Saturday, February 1, 2014

Define "Passport"

Germany has been discussing dual citizenship in earnest for a good two decades and the new government wants to make it easier for immigrants and their children to hold dual citizenship.

The debate has been lively and weird, and an article by a German scholar in Die Welt fuels the arguments by claiming the plans are no more than a blind giveaway of citizenship.

Historically, to be a German citizen, one of your parents must have been German. This excluded children of immigrants, a situation that grew so bad that the government relented and put a "make your choice" system in place.
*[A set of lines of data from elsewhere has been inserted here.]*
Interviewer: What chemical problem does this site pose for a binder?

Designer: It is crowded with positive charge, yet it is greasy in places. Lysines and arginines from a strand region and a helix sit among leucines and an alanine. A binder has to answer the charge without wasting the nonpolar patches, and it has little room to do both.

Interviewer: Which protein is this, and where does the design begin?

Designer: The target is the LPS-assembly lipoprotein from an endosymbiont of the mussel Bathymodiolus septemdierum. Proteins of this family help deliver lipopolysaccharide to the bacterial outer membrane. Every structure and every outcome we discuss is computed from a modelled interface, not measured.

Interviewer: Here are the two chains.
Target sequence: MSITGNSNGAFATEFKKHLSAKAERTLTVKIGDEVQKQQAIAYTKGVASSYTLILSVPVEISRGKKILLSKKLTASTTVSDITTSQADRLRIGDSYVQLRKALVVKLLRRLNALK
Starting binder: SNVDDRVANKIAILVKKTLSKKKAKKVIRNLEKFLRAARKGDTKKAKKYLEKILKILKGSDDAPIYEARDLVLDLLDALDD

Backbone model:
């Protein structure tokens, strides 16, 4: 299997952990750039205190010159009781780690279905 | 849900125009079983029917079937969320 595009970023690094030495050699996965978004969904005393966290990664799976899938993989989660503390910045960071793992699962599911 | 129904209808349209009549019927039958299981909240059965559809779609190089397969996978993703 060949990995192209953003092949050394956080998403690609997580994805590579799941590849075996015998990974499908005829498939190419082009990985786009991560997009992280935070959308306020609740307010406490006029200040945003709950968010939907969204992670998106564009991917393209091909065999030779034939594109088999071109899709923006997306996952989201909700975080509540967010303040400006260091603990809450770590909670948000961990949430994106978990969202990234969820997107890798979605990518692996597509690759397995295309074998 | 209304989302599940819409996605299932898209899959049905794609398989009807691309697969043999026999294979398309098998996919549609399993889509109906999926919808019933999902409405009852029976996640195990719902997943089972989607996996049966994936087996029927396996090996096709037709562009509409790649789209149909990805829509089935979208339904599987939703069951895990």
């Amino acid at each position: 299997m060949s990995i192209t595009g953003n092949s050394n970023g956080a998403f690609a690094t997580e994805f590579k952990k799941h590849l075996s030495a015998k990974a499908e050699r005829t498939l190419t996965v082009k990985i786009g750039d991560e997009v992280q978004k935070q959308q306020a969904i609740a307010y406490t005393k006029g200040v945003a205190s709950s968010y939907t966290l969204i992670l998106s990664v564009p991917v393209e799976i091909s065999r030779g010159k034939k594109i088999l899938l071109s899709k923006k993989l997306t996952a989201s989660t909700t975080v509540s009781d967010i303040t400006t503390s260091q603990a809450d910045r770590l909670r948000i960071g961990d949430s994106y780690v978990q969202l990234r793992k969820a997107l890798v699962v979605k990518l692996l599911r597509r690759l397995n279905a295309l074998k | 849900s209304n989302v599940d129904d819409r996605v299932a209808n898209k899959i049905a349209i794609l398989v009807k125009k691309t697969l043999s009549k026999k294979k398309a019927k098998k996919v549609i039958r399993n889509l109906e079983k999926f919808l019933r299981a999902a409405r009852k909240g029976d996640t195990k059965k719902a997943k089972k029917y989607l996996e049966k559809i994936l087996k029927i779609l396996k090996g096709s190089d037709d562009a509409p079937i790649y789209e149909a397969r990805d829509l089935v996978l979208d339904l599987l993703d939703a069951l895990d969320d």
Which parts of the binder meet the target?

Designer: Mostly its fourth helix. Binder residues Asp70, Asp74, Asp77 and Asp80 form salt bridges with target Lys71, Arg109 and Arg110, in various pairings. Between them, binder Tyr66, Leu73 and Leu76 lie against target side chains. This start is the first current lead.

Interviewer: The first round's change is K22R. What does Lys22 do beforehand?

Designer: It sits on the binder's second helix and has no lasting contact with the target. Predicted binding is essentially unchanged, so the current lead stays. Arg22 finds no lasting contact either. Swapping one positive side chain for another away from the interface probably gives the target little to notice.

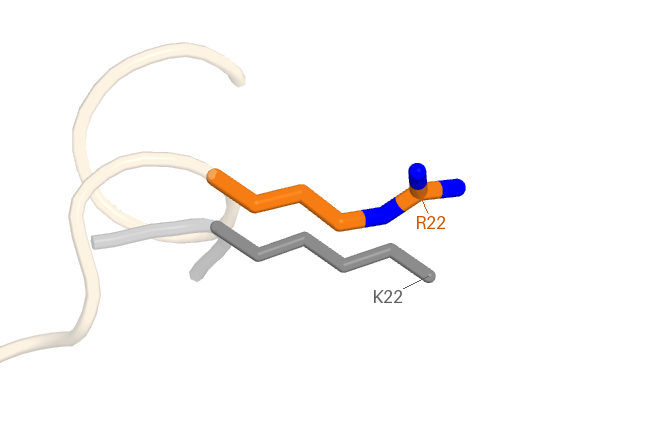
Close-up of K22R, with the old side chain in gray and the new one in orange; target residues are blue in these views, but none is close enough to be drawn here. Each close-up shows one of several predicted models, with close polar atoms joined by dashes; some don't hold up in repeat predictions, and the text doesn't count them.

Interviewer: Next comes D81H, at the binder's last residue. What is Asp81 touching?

Children of non-citizens were given the choice between their parents' citizenship and German citizenship as young adults.

Plans to extend this are being ridiculed as going from "being German" to "also German". "Germans' sense as a nation is broken", says the scholar author of the article, calling for greater "integration" of immigrants.

The reader comments in Die Welt support his views with the exception of one.

So, does Germany have a problem with diversity?

Yes, but not in the sense you'd first think.

We at the K-Landnews like to think that the immense pressure on immigrants is really a reflection of the fact that there has never been a German nation in the "legal theory" sense of the word.

What is a passport then?

A travel document the government can take away from you rendering you about as free as a cow in a feed lot?

A symbol of belonging to a bigger entity, a culture, a community of shared values and history?